When you’re an entrepreneur, who inevitably wears many hats, managing your time can get tricky—especially when it’s tempting to work all day to grow your business. But being successful doesn’t mean being a slave to your work. Below, four accomplished entrepreneurs share their productivity strategies and how they overcome potential obstacles.
Productivity Strategies for Success
1. They’re clear about their priorities.
“I think the most important element is that I have a very clear sense of what is most important for me to accomplish at any given time,” said Peter Bregman, a consultant and Harvard Business Review’s most popular online columnist. He begins each year by identifying five priorities. He then uses these top goals to create a nontraditional to-do list, which he calls a “six-box to-do list.”
He explained: “Each one of my five areas of focus gets a box in my to-do list. The sixth box is labeled ‘the other five percent’—that’s where I put everything I think I need to do that doesn’t fit into my top five—and I keep that box very small.”
2. They’re strategic.
Bregman, who’s also author of 18 Minutes: Find Your Focus, Master Distraction, and Get the Right Things Done, knows how to use his time. He recommended readers be strategic “about the highest and best use of their time and make discreet, specific decisions about how you are going to spend each hour.” If you don’t make deliberate decisions about your day, “it’s almost impossible not to let distractions carry you away,” he said.
3. They begin the day with enjoyable activities.
Professional life and career coach Kristin Taliaferro believes that starting the day off on your own terms is key to productivity. “If you begin your day checking email, for example, you’re at the mercy of everyone else’s agenda and that can absolutely shape your day and cause you to be unproductive with your goals,” she said.

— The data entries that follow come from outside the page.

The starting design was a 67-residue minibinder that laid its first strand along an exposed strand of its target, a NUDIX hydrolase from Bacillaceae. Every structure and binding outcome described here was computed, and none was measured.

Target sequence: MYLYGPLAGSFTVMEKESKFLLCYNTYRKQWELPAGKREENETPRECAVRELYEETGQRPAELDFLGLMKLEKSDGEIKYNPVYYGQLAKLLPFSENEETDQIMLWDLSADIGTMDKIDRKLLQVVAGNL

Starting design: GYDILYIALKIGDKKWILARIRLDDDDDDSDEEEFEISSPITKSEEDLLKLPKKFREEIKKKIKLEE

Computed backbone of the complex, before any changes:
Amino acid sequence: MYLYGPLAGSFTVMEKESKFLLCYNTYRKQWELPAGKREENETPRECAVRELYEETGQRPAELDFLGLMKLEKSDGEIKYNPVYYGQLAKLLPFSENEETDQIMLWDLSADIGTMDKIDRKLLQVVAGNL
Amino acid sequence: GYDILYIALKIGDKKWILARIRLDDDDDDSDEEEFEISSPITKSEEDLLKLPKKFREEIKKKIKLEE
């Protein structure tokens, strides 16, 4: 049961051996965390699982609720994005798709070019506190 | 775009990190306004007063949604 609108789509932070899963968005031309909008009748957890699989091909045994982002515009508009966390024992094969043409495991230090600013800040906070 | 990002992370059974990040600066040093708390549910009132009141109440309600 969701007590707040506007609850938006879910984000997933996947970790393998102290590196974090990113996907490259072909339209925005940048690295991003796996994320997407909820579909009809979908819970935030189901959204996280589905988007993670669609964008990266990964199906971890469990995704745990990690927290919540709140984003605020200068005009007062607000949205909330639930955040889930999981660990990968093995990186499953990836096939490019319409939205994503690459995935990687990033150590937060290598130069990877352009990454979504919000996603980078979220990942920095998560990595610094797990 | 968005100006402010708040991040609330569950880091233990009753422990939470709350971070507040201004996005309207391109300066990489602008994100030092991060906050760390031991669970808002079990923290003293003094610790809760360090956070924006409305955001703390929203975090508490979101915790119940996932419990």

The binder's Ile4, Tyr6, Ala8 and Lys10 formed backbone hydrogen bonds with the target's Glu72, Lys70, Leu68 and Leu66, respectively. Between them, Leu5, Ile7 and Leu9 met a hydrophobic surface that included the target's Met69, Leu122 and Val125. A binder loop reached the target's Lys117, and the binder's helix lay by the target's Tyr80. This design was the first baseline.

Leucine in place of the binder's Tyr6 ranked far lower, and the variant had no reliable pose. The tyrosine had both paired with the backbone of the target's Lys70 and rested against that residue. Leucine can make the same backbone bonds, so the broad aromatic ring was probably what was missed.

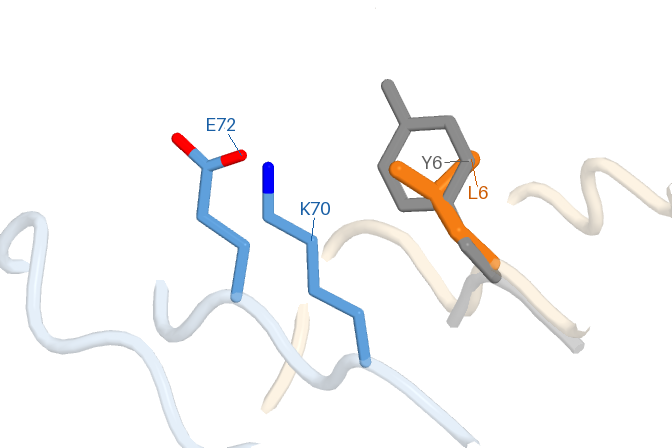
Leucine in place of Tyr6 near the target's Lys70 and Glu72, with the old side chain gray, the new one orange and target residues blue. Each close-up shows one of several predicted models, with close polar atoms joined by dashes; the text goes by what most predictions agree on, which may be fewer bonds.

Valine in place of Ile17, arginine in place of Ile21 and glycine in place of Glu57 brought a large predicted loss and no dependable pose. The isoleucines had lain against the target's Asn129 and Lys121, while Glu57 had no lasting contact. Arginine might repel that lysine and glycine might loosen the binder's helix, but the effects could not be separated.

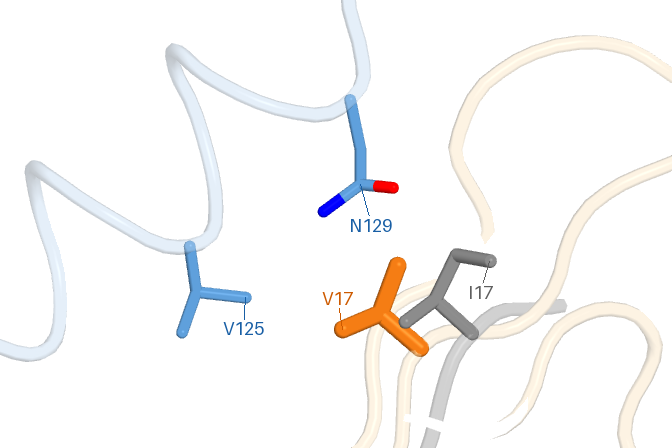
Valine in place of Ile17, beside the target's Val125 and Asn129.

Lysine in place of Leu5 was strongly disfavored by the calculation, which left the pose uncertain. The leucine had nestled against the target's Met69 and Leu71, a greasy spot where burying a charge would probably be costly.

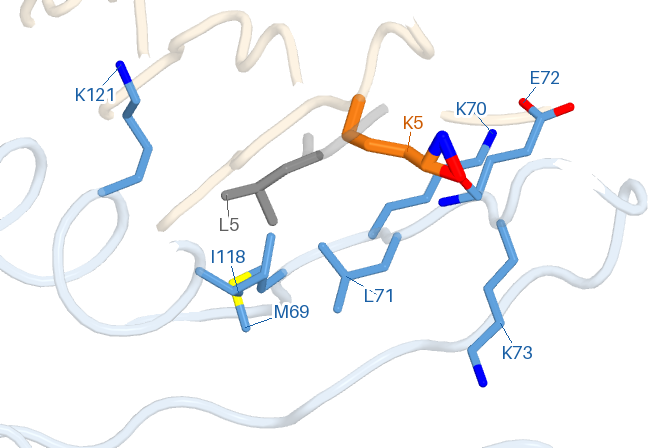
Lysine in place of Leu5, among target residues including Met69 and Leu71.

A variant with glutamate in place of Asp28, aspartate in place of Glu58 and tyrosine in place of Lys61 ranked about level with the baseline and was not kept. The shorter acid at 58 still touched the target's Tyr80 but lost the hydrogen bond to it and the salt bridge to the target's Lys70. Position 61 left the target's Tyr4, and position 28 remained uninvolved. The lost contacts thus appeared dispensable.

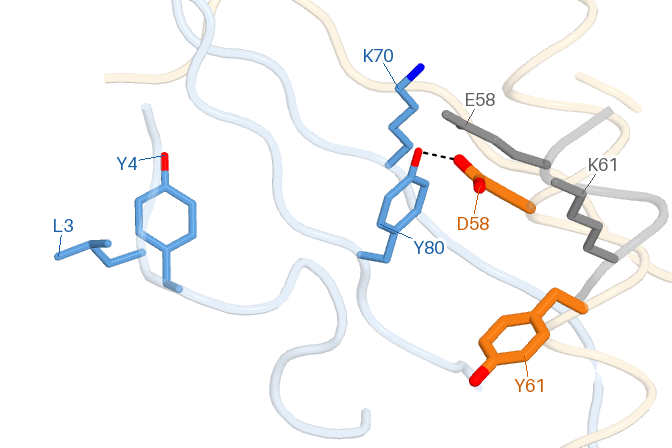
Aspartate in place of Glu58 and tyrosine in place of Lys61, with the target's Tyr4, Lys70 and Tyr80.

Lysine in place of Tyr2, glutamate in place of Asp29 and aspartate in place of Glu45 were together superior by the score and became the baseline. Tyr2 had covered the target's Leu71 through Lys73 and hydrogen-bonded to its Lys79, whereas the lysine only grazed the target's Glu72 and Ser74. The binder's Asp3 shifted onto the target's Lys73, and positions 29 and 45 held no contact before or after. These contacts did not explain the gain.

Instead, she recommended readers engage in enjoyable activities (like walking or reading spiritual texts) and “wait until you feel grounded and clear about your agenda for the day.”
4. They don’t multitask.
Multitasking creates the illusion of productivity. “It’s very easy to multitask and jump from one thing to another without completing anything—that leaves us busy all day but unaccomplished,” Bregman said. He makes it a rule to “finish one thing before going to the next.”
Bregman and other entrepreneurs prefer to work in blocks. He typically begins his workday by writing for several hours. Then, he gives himself 30 minutes to respond to email. (He takes these email breaks throughout the day, which he said works better than responding to email as it comes in.)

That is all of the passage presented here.